**Task**
From the entries, return every line where the string "histidine" shows up.

**Data shown**
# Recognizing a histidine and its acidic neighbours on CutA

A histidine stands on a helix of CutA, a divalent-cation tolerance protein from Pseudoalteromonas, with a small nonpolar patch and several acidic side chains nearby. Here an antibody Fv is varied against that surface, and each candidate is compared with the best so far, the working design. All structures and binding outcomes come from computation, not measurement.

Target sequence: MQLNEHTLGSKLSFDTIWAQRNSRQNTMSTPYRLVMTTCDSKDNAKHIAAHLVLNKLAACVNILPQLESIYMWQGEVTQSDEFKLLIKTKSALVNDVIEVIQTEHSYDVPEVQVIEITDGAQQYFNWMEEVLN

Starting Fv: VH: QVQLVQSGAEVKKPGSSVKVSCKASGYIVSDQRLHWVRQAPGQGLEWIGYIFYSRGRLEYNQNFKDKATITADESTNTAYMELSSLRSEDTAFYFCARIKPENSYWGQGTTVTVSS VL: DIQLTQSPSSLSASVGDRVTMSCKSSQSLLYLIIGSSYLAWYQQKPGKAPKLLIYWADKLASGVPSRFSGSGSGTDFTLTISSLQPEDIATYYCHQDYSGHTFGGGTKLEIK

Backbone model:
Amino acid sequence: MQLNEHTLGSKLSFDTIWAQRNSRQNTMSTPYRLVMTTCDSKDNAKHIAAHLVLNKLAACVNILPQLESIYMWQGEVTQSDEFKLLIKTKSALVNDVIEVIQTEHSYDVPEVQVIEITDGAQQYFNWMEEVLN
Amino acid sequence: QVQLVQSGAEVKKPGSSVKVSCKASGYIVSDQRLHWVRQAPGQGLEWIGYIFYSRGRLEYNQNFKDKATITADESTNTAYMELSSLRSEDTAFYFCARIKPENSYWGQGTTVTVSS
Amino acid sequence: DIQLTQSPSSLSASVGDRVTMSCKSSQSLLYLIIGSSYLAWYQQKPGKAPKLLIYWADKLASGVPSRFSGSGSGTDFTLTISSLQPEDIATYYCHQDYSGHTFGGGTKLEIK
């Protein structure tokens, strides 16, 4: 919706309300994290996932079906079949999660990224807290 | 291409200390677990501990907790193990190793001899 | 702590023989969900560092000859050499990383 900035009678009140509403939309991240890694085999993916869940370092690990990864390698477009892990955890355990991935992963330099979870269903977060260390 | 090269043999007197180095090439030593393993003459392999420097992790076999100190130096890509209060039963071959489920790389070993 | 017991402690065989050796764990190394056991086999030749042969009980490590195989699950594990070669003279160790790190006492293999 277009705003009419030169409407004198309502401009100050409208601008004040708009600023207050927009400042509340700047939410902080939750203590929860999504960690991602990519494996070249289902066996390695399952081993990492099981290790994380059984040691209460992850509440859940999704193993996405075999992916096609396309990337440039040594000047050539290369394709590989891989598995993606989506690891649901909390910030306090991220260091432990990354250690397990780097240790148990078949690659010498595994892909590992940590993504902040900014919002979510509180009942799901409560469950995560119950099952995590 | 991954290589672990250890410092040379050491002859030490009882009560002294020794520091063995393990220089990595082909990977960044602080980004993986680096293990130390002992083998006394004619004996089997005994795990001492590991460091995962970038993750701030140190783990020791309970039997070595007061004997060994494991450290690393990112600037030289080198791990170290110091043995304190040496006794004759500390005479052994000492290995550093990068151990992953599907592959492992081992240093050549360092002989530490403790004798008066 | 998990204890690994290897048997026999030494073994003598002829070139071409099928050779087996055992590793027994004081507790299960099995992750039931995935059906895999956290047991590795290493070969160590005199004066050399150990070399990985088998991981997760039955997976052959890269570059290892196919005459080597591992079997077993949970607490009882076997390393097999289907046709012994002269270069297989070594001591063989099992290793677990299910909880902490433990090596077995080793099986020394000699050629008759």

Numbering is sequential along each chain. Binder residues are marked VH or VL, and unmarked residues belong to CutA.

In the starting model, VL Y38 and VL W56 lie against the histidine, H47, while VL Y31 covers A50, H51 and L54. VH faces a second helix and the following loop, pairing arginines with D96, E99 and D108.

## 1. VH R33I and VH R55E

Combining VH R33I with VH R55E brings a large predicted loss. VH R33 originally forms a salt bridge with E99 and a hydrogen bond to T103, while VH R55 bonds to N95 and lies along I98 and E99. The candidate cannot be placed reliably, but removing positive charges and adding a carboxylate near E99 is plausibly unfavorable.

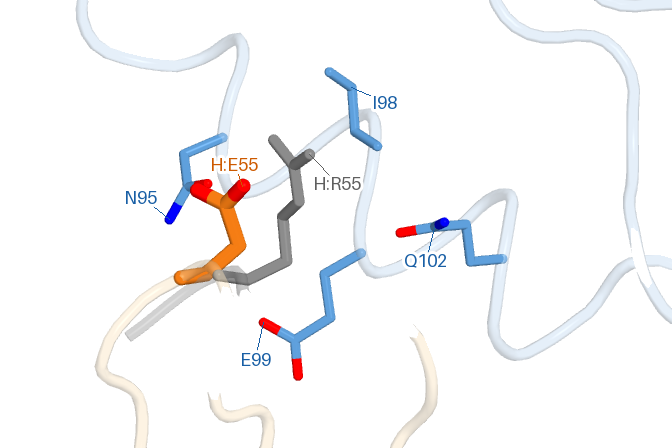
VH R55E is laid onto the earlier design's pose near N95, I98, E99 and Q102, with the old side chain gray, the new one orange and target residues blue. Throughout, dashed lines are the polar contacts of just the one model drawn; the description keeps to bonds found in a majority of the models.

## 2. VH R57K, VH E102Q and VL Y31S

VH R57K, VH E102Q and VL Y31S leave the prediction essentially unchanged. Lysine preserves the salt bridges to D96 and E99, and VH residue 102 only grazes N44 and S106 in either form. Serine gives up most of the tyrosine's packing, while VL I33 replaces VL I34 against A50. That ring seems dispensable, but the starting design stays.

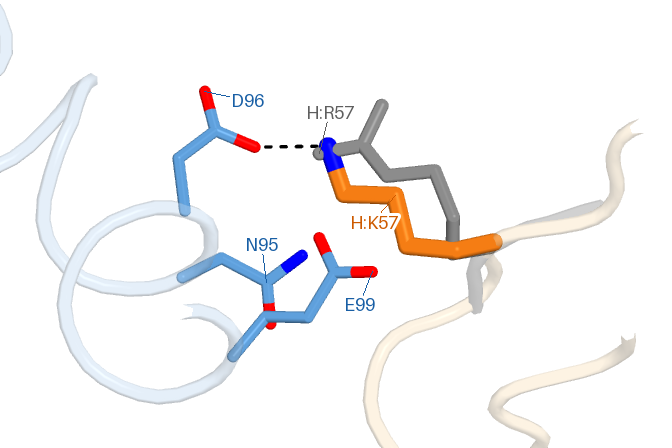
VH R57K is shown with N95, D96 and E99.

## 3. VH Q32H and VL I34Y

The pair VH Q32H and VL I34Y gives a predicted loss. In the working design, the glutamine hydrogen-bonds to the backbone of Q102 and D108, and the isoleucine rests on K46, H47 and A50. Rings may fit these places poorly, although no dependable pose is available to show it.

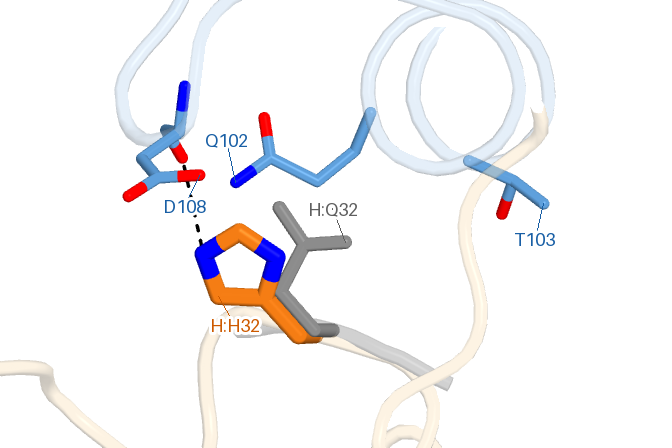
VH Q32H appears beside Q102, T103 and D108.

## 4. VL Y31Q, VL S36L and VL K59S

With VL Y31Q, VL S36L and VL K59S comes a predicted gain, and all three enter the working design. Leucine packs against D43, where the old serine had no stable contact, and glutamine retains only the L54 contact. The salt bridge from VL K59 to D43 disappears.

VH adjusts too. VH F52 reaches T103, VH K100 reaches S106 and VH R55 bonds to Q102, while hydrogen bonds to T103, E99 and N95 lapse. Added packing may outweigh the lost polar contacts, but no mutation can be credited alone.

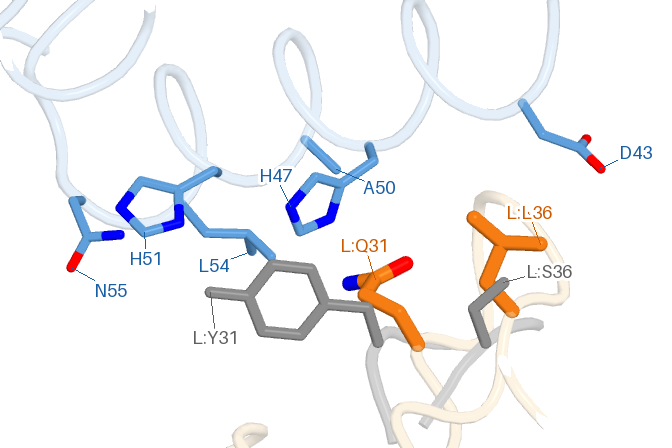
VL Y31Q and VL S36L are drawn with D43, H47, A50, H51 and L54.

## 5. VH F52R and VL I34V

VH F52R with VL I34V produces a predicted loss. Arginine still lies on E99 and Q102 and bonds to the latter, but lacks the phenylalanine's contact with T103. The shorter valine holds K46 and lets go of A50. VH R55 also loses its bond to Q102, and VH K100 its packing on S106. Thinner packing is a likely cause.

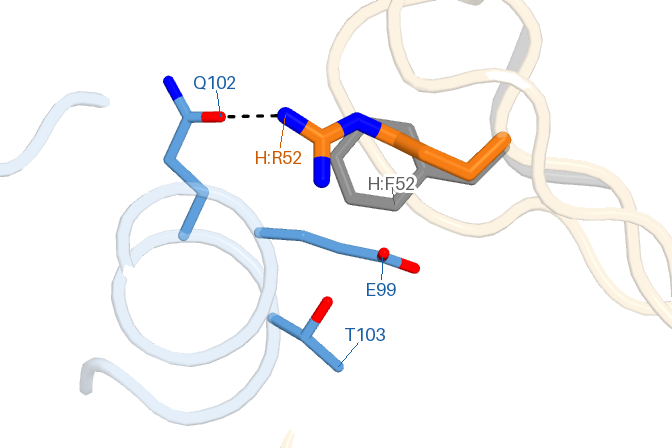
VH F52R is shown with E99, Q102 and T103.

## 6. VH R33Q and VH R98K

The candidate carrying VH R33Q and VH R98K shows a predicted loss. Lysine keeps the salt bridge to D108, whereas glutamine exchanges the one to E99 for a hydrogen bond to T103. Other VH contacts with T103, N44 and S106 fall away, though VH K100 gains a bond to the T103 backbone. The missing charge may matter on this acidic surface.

**Result below**
# Recognizing a histidine and its acidic neighbours on CutA
A histidine stands on a helix of CutA, a divalent-cation tolerance protein from Pseudoalteromonas, with a small nonpolar patch and several acidic side chains nearby. Here an antibody Fv is varied against that surface, and each candidate is compared with the best so far, the working design. All structures and binding outcomes come from computation, not measurement.
In the starting model, VL Y38 and VL W56 lie against the histidine, H47, while VL Y31 covers A50, H51 and L54. VH faces a second helix and the following loop, pairing arginines with D96, E99 and D108.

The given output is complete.